烛风乐队几个人固然是姜来的前辈,但和他陆行止一资本家哪有这样子的论法。
李言打量他一眼,心里却明镜似的,没再勉强。
等菜的功夫,一群人坐一起闲聊。
陈京说起一好笑的事情。
“我有个在娱乐公司做经纪人的朋友,他们这阵子在接触一个乐队。太搞笑了,我朋友说她签下了乐队的的经济约后,突然想起来她前几年拒绝过这几个男孩子。
“当时她是想签一个姑娘,但是那姑娘是乐队鼓手,不签个人合约,非要带着乐队一起才签约,她当时实在不看好乐队的其他人和后续发展,就没谈成。
“结果没想到,兜兜转转了一圈,姑娘退队了,这几个人反而和她签约了。”
这故事姜来越听越耳熟,于是试探性地问了一句,“你朋友不会叫林向楠吧?”
哪知陈京还真兴奋的点了点头。
姜来只能尴尬一笑,然后不好意思地开口:“很有可能,我就是那个姑娘。”
陈京“欸”了一声,不解地问:“为啥啊,当初那么难都没离开,怎么选择这个时候离开。”
众人齐齐向她看过来。
只有陆行止垂着眼眸,像是并不关心她的答案。
姜来不愿意多说自己退队的原因,避重就轻的回答她:“主要是当时林向楠,她想把我往唱跳歌手那方面包装,我想想还是留在乐队打鼓比较开心,就拒绝了。”
“也是,听说这次签下他们,营销也是准备往走流量方向包装的。”
这倒也不奇怪,既然放肆选择了把经济约和唱片约,分开签给传统娱乐公司和独立音乐厂牌,说明顾唯一本人也不是想走传统乐队路线的。

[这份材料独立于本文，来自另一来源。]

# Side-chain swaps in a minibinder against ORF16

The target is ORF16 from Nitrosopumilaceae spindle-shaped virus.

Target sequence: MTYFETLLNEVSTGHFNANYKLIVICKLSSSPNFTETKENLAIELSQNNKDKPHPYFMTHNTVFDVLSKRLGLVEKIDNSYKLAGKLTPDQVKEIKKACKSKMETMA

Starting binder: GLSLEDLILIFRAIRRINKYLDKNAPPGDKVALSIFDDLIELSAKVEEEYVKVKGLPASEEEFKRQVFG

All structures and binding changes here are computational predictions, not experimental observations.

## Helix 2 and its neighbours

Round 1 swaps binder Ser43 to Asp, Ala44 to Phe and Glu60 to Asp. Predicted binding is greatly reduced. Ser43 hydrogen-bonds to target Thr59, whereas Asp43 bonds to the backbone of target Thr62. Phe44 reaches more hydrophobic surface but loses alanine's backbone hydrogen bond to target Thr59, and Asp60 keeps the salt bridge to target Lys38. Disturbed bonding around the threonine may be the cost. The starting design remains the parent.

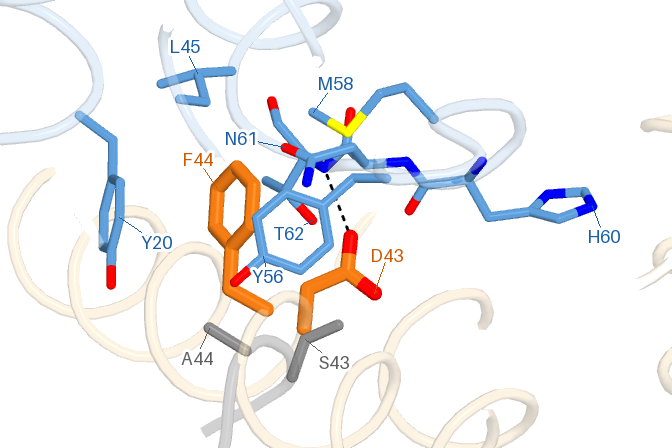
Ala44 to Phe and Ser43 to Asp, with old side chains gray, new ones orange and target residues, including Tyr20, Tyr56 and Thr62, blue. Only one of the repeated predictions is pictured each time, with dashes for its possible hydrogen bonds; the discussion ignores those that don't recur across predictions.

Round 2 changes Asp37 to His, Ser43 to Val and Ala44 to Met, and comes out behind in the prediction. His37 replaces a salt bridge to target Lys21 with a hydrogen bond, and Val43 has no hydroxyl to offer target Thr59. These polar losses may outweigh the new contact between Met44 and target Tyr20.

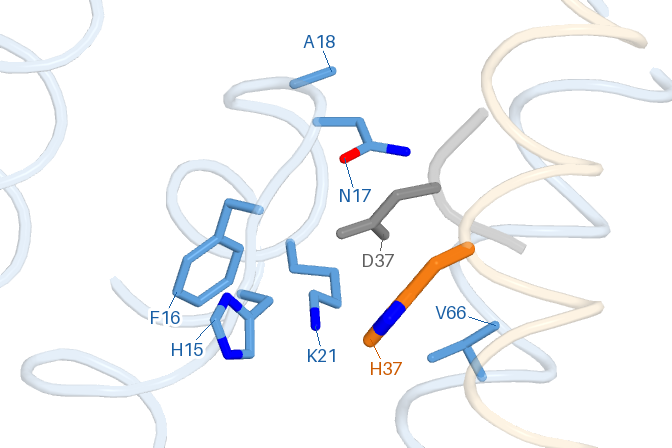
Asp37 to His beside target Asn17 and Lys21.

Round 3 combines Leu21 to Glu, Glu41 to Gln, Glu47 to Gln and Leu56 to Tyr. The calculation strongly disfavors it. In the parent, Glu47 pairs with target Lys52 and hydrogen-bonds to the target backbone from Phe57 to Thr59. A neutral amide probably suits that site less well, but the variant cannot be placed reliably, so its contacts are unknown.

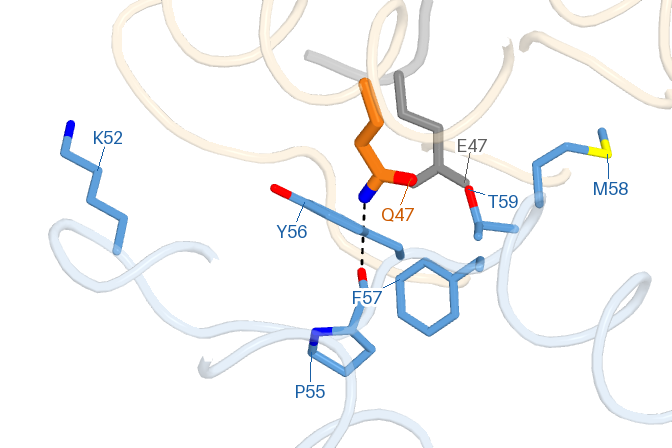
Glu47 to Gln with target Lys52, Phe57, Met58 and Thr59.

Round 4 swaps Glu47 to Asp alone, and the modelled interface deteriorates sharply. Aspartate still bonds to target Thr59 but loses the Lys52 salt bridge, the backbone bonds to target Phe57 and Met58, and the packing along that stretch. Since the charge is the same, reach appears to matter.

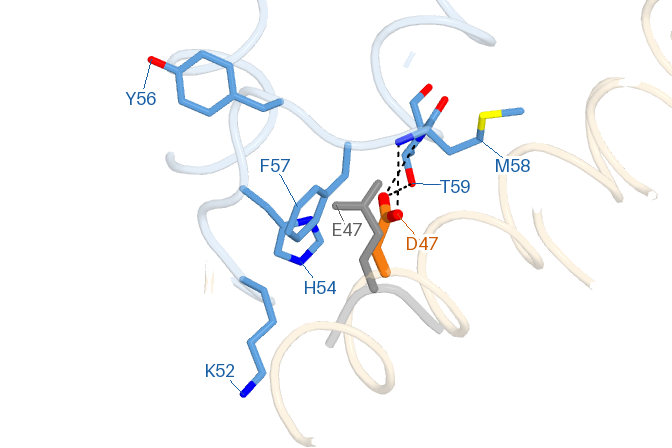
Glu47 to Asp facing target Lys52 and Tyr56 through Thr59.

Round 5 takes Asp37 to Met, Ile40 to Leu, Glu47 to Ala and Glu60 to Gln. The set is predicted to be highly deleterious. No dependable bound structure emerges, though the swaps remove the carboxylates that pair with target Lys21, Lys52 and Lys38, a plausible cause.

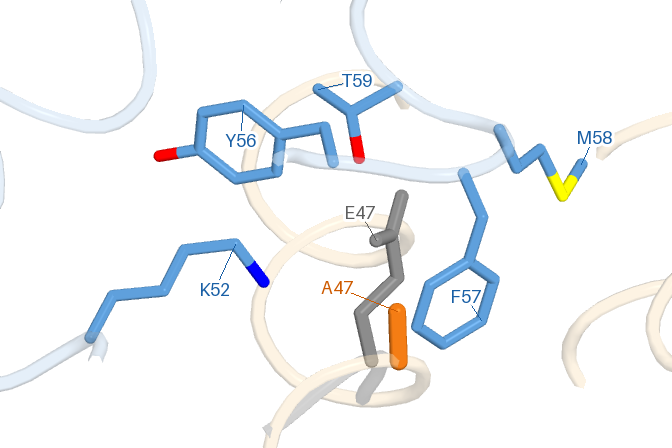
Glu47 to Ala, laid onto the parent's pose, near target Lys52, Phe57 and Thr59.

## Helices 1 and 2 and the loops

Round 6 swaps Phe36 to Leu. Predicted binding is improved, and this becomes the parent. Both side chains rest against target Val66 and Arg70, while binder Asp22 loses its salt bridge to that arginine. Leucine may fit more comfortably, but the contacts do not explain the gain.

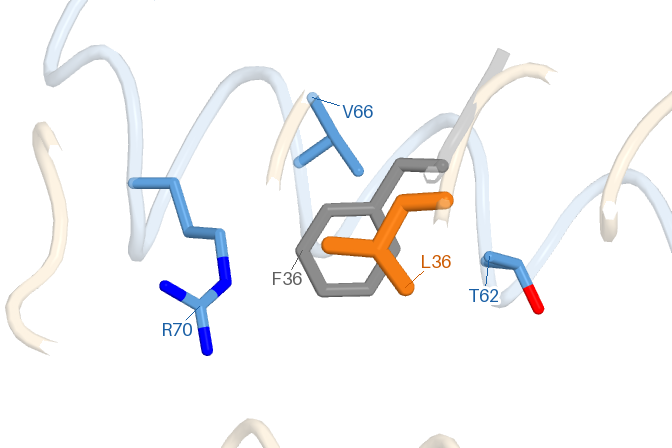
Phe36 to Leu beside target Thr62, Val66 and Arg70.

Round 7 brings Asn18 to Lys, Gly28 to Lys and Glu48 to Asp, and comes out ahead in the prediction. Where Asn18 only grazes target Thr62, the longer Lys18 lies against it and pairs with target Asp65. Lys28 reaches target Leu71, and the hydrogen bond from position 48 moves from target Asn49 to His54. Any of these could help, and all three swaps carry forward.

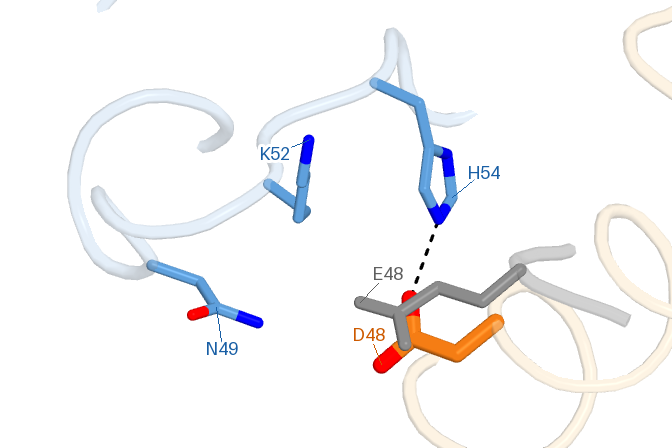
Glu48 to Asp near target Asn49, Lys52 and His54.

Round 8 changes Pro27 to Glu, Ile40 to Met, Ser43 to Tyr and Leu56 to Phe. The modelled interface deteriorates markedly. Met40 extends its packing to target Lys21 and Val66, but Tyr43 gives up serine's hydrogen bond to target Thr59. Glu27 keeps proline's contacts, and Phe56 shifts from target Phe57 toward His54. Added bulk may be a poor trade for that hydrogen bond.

他长相不错,只要包装营销跟得上,说不准还真能另辟蹊径,杀出摇滚这个小圈子。
姜来“嗯”了句,对此兴致乏乏。
陆行止却突然笑了一声,说:“姜来,你会比他们发展的好。”
“当然。”姜来点头,丝毫不觉得不好意思。
她从不是妄自菲薄之人,她知道自己只是差点运气和机遇而已。
而如今,烛风的巡演舞台和身旁的陆行止,不都是触手可得的机遇。
正巧服务员进来上菜,这个话题到此为止。
烛风几人知道陆行止不喝酒,便没有特意询问,酒倒到姜来这,卫林问她:“你喝酒不?”
姜来本想说不喝酒的,瞥见陆行止俊朗非凡的面容,又想起昨夜电话里的粘人撒娇,突然恶趣味上头。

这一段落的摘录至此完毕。